At first, changing a city’s zoning code may sound quite boring. But, upon closer look, it could mean things like more community gardens, fixing up abandoned buildings, creating bike parking, and preserving our maritime district. But, it’s no easy task.
“Most major cities haven’t revised their zoning code in 40 years because there are so many pieces to the puzzle,” says city planning director Tom Stosur, who was tasked with creating the proposed new zoning map. “Back in 1971, the code was set up with a suburban mindset. The idea was to mimic the suburbs, where all the growth was happening.”
But times have certainly changed and the revised zoning code—a part of the mayor’s effort to attract 10,000 new families to the city—will be heard by the City Council on April 3. “Under the new code, if there’s a building in a residential neighborhood, like an old warehouse or a church, you can apply to do a low-scale business use,” Stosur says. “You’re preserving that old building for new uses, like a shop or a gallery.”

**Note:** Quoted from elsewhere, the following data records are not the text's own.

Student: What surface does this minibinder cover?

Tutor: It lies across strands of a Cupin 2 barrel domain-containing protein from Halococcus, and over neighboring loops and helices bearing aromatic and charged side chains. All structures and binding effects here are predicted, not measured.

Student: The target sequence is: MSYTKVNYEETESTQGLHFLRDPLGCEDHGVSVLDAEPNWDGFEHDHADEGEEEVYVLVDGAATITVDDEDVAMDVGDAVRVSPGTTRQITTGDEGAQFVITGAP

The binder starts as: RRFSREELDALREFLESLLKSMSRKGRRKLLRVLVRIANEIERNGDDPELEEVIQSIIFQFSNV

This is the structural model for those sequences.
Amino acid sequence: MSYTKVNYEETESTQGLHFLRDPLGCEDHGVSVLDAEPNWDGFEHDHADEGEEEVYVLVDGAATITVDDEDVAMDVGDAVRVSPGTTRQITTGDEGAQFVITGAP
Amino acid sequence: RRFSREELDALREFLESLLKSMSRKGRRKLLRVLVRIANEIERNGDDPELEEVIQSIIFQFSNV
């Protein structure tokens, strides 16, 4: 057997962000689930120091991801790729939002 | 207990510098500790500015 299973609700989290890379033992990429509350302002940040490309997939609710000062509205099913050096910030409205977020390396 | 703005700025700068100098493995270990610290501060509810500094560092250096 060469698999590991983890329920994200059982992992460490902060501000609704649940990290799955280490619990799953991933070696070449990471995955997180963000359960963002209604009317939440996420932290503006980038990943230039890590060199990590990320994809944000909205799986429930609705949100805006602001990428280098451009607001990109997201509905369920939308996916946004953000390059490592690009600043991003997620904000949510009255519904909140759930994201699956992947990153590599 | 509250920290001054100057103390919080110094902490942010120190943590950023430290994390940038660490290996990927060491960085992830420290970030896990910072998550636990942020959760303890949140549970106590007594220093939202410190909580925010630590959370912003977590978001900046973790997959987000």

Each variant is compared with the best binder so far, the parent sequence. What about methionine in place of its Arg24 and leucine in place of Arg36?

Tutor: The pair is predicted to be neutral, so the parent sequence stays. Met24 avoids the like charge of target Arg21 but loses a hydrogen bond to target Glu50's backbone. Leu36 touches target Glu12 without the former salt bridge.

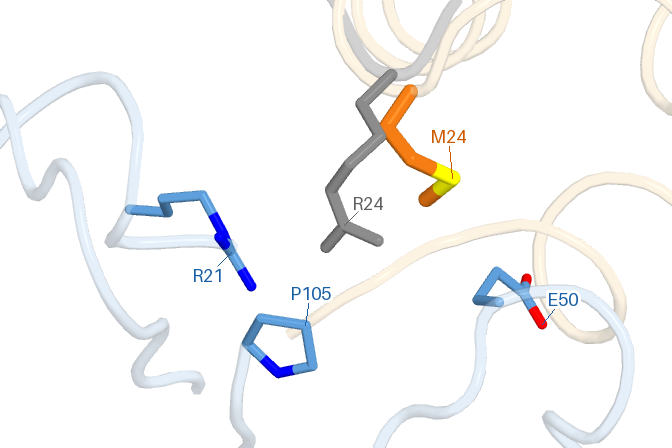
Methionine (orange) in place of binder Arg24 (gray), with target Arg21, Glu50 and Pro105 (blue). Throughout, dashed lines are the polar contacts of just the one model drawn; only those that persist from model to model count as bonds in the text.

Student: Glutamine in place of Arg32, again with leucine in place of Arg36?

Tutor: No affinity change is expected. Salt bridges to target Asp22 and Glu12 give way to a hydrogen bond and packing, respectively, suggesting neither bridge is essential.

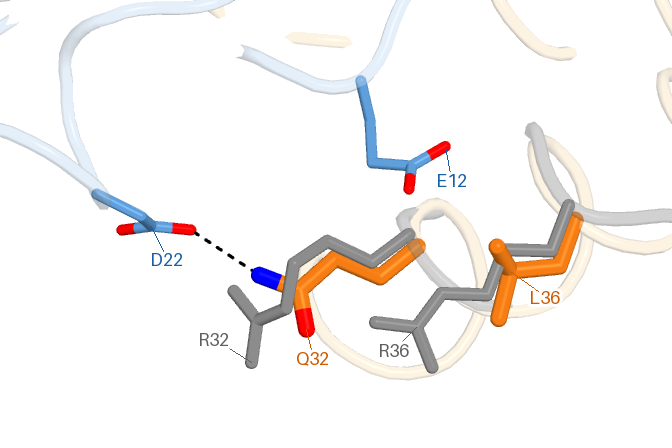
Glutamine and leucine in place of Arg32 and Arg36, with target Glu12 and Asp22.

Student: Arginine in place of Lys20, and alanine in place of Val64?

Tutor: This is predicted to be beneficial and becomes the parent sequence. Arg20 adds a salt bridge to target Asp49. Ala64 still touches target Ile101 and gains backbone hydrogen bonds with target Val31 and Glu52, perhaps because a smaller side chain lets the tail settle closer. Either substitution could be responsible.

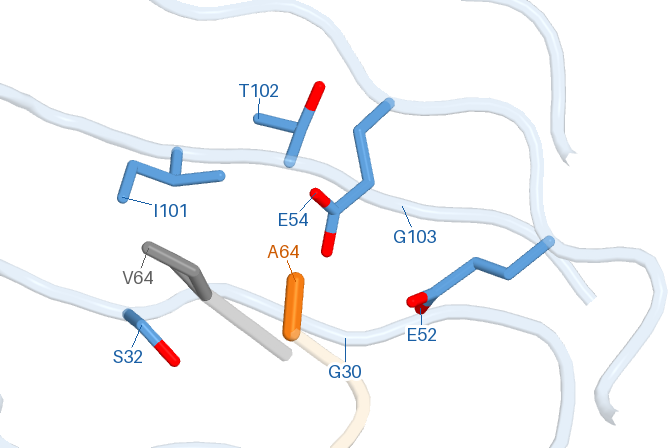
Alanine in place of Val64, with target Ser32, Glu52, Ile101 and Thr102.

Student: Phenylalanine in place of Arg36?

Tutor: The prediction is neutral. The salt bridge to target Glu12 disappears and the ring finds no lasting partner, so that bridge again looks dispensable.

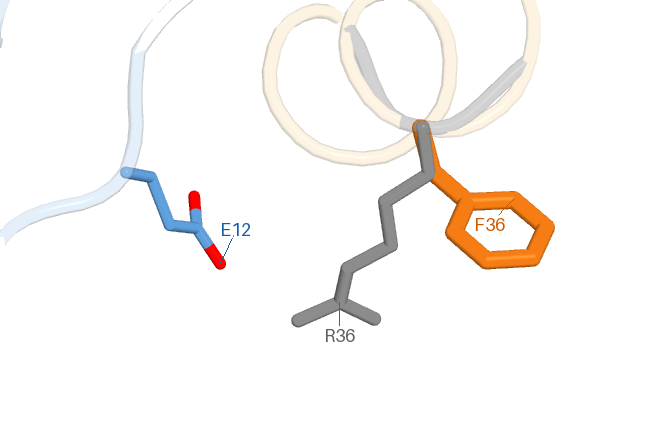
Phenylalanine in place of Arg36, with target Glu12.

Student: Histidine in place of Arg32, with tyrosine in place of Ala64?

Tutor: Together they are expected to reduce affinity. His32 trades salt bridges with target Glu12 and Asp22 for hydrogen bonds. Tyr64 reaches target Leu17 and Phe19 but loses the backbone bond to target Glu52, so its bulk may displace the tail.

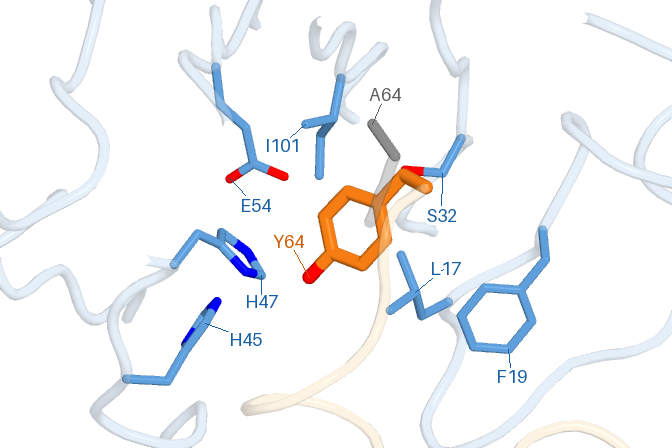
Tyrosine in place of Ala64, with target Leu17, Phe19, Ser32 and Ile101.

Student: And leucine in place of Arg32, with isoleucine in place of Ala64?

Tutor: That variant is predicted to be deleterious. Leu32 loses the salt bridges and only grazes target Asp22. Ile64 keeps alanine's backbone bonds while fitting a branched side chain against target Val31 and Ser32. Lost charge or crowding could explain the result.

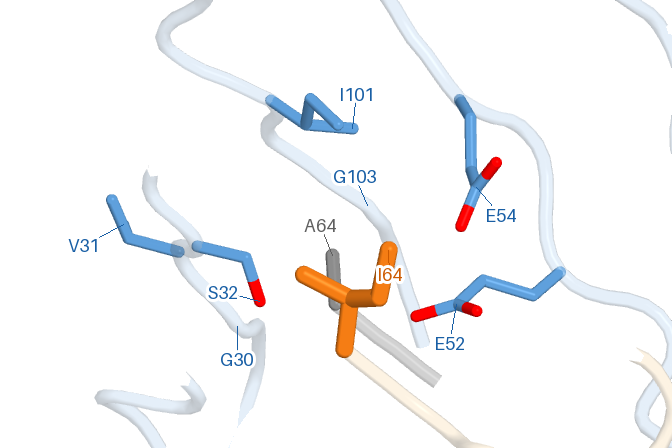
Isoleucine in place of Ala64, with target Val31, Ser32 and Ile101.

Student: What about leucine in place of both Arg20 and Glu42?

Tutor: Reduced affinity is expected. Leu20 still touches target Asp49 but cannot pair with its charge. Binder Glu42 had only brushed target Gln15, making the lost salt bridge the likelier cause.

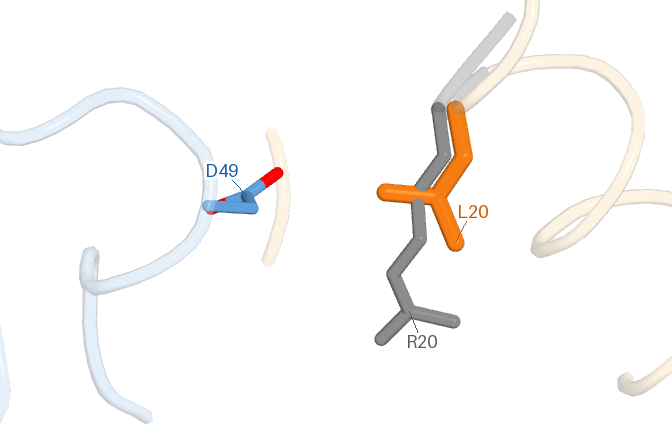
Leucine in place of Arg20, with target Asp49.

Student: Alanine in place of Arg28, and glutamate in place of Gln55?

The new code hopes to modernize the city by creating new districts like transit zones along the existing metro, light rail, and future Red Line. Additionally, it proposes new hospital and educational campus zones, as well as a permanent maritime zone. “We want to keep those areas for port-related uses only,” Stosur says. “Sure, people can make money from condos, but we believe in the collective best interest of the city.”
Another aspect of the code is creating opportunities for community gardens, which would make places like Real Food Farm in Clifton Park, pictured, a permitted zone for urban agriculture. And like with any city plan, this month’s hearing is just the beginning. There will be more hearings and constant refinements through the fall.
“We want an easy, controlled way for residents to make changes,” Stosur says.